§ **WORK REQUEST**
Of all the lines in these entries, count those that contain "Advisor" and give only the total.

*** Opening of SOURCE INFORMATION ***

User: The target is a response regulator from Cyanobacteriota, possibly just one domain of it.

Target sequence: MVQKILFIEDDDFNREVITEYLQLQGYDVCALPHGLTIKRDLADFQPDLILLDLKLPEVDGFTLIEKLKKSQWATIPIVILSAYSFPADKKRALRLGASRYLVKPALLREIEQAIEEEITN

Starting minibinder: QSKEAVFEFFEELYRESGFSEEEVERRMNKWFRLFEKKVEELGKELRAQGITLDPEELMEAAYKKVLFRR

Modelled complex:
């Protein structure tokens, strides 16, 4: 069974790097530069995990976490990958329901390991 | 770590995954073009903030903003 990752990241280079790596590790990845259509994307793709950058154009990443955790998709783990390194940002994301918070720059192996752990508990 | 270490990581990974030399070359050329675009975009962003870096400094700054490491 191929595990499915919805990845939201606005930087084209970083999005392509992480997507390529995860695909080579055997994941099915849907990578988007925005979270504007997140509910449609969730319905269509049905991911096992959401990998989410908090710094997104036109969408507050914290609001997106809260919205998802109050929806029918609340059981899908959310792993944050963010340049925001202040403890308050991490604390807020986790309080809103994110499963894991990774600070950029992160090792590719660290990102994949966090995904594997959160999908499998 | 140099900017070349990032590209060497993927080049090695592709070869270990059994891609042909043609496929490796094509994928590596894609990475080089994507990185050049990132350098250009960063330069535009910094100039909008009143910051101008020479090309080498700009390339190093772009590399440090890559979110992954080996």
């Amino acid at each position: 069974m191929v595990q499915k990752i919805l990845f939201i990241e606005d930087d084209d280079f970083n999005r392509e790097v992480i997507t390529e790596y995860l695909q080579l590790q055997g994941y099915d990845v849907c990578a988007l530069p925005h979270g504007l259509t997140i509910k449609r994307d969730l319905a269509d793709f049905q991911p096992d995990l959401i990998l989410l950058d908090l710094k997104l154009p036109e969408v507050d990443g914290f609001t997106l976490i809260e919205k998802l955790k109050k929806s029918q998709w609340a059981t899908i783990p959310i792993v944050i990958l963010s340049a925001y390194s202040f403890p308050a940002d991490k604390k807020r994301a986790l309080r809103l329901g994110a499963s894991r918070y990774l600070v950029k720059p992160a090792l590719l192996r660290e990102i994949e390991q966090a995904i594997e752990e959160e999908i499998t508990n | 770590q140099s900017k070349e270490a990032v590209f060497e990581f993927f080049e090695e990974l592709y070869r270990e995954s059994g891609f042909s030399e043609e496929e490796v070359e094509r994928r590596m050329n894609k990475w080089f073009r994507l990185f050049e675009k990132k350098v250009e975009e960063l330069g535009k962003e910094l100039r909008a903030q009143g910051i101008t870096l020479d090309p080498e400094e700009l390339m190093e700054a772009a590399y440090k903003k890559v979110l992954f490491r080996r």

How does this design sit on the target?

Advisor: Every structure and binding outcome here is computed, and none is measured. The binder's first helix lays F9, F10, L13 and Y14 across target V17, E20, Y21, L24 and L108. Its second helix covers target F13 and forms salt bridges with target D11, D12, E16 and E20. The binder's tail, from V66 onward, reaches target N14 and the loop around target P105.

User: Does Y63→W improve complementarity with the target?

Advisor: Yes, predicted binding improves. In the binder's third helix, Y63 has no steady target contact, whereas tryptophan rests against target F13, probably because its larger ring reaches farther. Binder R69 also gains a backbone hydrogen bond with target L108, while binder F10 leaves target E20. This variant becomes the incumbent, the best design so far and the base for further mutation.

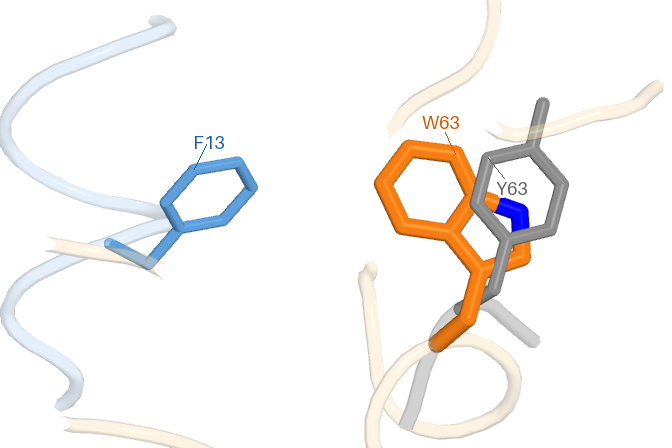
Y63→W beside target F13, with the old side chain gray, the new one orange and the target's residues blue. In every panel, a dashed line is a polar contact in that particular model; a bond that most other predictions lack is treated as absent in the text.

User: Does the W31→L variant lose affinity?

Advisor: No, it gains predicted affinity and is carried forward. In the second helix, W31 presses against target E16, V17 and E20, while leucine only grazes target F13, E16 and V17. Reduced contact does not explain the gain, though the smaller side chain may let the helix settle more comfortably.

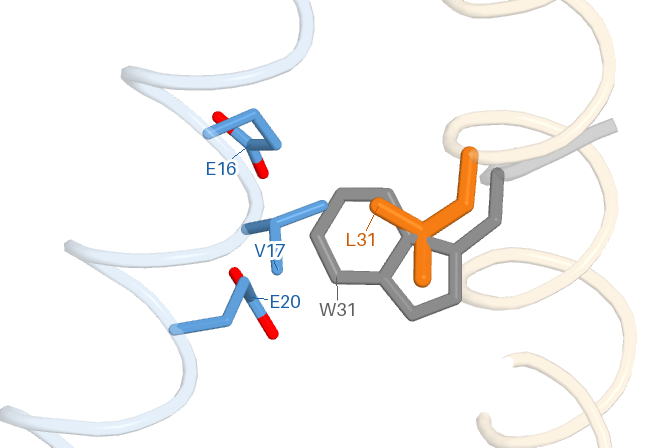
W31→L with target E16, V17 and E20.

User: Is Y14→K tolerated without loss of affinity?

*** Close of SOURCE INFORMATION ***

§ **FINISHED EXERCISE**
3